Wednesday 17 August 2022

Thirst (Guy N Smith, 1980)



Thirst fits neatly between Bats Out of Hell (1978) and The Festering (1989) in Guy N. Smith’s bibliography, inheriting the former’s theme of societal breakdown, and anticipating the latter’s obsession for gore and puss.  Both Bats Out of Hell and Thirst centre around man-made disasters....well, these being Guy N. Smith books we’re actually talking woman-made disasters, with Smith keen to place the blame for catastrophes at the feet of females. 

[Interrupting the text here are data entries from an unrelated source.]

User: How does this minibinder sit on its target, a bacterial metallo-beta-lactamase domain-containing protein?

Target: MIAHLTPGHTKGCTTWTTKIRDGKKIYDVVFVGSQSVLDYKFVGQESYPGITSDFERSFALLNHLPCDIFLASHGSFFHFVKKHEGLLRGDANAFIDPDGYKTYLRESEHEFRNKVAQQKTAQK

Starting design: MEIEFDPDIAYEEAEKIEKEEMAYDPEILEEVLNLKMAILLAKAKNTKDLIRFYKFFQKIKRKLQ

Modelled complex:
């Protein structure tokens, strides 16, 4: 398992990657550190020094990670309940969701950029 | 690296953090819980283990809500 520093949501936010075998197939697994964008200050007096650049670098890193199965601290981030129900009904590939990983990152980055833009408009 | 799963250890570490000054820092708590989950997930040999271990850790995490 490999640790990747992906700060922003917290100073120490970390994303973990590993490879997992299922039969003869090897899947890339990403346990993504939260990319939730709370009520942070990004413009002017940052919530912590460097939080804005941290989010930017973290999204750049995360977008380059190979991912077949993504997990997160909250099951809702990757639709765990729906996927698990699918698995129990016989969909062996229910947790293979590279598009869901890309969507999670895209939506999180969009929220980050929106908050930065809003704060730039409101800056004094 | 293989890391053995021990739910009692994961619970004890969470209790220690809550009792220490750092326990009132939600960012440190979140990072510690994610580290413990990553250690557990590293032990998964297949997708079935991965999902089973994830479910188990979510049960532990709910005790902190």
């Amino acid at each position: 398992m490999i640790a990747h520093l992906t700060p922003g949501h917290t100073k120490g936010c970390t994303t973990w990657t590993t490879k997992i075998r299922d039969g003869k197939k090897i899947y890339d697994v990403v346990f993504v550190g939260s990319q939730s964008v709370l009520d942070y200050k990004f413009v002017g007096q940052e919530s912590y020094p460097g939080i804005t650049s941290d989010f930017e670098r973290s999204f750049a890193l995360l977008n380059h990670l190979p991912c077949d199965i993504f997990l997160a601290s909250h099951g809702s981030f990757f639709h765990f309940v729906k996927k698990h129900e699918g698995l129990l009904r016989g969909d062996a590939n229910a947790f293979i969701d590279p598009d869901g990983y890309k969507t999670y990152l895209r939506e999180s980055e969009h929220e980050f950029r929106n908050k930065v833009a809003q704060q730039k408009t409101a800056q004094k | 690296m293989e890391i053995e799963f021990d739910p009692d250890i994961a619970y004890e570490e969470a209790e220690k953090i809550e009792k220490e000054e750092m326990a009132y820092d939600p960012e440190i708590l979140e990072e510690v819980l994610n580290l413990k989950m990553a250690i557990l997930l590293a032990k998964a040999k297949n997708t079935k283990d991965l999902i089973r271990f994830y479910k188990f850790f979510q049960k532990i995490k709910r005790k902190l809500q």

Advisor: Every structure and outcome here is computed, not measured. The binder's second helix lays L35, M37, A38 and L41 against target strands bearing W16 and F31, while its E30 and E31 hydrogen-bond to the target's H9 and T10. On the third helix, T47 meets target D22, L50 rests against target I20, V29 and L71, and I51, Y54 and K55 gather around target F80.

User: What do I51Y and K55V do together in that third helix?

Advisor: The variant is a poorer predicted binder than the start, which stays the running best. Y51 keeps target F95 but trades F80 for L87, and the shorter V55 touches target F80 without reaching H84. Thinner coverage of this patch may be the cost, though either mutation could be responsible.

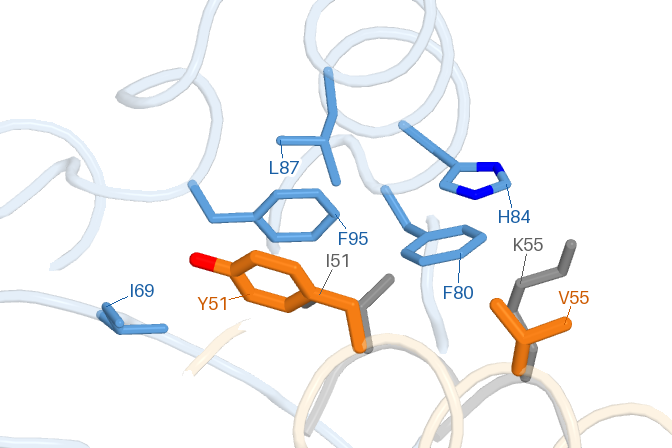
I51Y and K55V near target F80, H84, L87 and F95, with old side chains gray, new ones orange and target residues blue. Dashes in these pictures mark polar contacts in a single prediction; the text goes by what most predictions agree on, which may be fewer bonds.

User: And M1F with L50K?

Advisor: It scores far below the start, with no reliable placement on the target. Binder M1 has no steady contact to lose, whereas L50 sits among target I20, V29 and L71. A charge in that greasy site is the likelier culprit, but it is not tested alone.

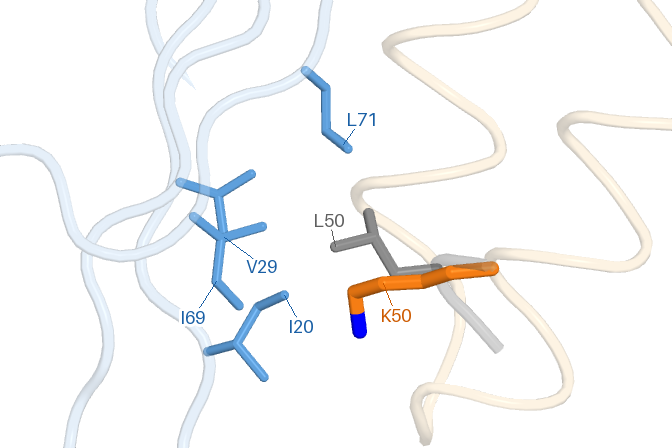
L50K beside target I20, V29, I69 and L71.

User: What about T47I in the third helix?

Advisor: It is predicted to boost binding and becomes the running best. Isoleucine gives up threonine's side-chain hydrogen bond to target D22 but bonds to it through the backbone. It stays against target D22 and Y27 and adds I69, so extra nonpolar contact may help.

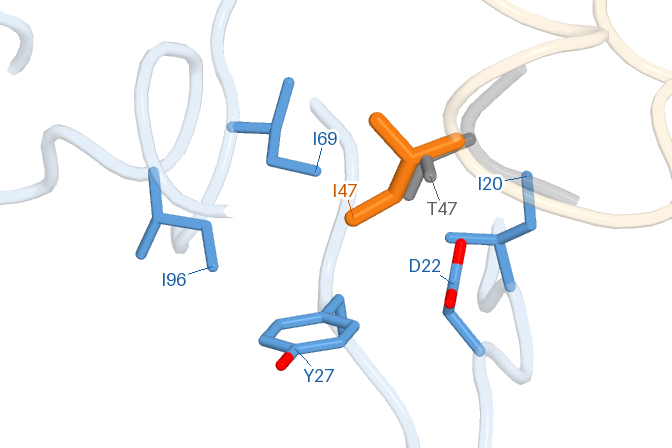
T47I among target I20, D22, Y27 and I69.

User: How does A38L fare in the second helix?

In Bats, a woman’s furious reaction to her partner’s infidelity causes contaminated bats to escape from a research lab and bring a virus to the population of Birmingham.  While in Thirst, a domineering wife’s refusal to put out for her trucker husband, leads him first to masturbation, then into the arms of a woman who comes from a place with a very long name.  To add to the trucker’s woes, he is caught having it away with Maureen from Pontrhydfendigaid by her husband, who vows to get even by reporting him to his superiors.  Not only for the affair, but for breaking company regulations by leaving a truck load of highly lethal weed killer stationary at the long-of-name place.  It is all playing on the trucker’s mind when, back on the road, he swerves to avoid a rabbit and instead crashes the truck into the lake that supplies Birmingham with its water supply.  A turn of events that’s good news for that bunny, but not so much for Brummies, with Birmingham’s now contaminated water supply turning anyone who drinks it into an insane, puss oozing killer with an insatiable thirst for water.  First up to suffer this fate is the underwater diver who the police employee to search the sunken truck, closely followed by some teenage tearaways who are up to no good by the side of the lake.  Young thugs were a type that GNS was never one to mince his words about (this particular bunch being “the scourge of the hills, the scum of Rhayader”).  A little bit more perplexing is why underwater divers ended up so high on Smith’s hit list during this period.  Thirst marking the beginning of open season being declared on underwater divers in GNS books, with gristly fates not only awaiting a frogman here, but also in The Undead (1983) and The Walking Dead (1984). 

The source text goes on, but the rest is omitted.